(Assignment) Using the string "arginine" as the key, pull each matching line out of the records below.

[Records excerpted from a collection]
=== Begin Enclosure ===

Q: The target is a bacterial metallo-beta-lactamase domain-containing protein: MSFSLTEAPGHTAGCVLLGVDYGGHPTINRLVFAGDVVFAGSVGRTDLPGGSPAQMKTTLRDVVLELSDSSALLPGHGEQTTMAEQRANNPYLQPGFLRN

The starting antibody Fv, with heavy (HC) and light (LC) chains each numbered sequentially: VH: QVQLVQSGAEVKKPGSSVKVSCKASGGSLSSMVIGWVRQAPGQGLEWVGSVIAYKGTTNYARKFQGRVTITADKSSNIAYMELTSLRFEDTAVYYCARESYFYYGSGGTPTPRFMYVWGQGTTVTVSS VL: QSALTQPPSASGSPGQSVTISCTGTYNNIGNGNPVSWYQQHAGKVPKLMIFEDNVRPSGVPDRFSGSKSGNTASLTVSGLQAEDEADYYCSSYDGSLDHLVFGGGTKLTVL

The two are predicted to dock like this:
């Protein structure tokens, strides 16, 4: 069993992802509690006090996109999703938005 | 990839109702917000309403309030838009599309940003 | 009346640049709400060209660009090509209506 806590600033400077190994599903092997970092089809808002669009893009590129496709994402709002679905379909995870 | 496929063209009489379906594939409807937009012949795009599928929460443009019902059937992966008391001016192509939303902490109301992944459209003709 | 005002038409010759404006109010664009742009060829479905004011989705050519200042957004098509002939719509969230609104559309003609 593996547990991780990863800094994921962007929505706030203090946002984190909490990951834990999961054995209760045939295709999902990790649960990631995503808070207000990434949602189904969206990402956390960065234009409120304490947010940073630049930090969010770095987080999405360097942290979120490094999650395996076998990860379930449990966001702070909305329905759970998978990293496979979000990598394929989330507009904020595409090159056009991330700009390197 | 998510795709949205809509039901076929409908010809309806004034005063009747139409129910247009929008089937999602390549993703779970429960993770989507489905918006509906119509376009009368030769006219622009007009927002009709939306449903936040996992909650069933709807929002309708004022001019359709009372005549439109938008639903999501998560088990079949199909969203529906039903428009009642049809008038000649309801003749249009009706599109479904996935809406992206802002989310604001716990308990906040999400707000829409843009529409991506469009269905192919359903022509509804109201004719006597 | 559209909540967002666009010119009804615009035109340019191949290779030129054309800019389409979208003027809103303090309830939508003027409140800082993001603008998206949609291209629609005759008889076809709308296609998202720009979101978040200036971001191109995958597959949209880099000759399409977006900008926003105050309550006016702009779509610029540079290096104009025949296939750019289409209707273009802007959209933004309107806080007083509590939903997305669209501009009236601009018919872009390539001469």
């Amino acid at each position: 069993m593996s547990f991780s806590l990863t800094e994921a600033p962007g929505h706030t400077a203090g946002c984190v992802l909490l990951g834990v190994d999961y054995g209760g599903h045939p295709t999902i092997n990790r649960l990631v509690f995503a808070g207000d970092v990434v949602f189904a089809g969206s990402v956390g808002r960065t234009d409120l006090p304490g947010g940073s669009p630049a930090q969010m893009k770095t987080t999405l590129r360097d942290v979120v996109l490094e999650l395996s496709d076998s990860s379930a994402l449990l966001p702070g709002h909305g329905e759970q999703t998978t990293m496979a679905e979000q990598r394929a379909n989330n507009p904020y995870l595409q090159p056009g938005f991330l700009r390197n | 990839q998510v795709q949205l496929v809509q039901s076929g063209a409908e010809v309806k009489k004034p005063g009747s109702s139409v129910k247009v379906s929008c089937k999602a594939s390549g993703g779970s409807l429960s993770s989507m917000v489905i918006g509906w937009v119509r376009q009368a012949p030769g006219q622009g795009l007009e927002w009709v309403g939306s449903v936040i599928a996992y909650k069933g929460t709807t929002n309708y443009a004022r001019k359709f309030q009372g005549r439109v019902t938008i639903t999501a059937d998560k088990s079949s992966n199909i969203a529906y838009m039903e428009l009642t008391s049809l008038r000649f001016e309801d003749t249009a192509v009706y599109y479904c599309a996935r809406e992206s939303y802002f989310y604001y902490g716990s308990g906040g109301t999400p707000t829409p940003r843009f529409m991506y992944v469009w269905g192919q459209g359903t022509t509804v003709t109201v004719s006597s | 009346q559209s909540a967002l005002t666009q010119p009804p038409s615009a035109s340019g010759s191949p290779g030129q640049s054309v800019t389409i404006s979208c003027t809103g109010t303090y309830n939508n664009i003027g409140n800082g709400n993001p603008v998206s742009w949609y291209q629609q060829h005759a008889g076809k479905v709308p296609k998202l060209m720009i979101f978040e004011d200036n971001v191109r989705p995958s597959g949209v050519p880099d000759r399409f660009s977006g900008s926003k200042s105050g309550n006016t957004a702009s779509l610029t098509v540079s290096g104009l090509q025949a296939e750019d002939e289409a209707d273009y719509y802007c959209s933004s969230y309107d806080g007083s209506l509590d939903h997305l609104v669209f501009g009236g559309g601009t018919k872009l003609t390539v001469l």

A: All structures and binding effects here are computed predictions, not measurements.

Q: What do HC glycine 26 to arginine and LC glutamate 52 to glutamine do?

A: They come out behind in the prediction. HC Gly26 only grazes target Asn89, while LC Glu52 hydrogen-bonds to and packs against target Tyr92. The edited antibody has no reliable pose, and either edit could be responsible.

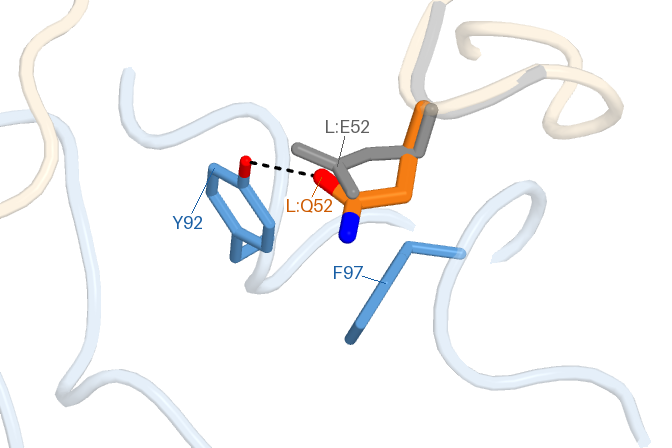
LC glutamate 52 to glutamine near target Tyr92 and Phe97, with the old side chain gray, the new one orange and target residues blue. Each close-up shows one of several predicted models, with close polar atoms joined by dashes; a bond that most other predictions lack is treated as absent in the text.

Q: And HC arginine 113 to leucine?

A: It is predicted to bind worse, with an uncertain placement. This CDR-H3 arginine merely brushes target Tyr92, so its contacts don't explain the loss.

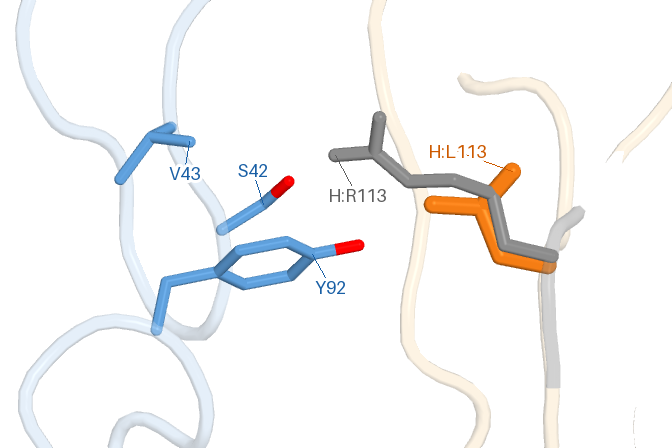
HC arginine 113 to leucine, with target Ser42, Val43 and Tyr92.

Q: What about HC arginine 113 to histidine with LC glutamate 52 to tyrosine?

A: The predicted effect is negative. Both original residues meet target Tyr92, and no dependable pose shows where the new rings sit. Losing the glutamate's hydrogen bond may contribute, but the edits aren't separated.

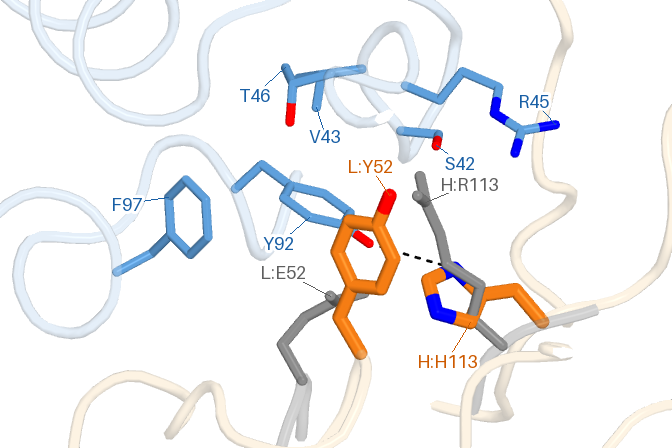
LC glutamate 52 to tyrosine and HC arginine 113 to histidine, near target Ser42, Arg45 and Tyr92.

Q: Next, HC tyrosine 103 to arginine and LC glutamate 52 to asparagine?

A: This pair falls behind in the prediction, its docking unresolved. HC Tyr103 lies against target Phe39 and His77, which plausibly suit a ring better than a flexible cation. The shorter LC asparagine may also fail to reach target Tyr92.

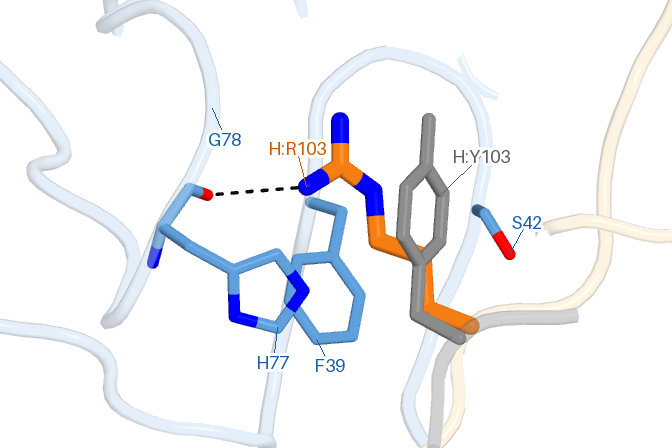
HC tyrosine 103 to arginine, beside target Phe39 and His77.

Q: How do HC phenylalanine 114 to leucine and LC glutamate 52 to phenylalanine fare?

=== End Enclosure ===

(Written reply)
Q: What do HC glycine 26 to arginine and LC glutamate 52 to glutamine do?
Q: And HC arginine 113 to leucine?
A: It is predicted to bind worse, with an uncertain placement. This CDR-H3 arginine merely brushes target Tyr92, so its contacts don't explain the loss.
HC arginine 113 to leucine, with target Ser42, Val43 and Tyr92.
Q: What about HC arginine 113 to histidine with LC glutamate 52 to tyrosine?
LC glutamate 52 to tyrosine and HC arginine 113 to histidine, near target Ser42, Arg45 and Tyr92.
Q: Next, HC tyrosine 103 to arginine and LC glutamate 52 to asparagine?
HC tyrosine 103 to arginine, beside target Phe39 and His77.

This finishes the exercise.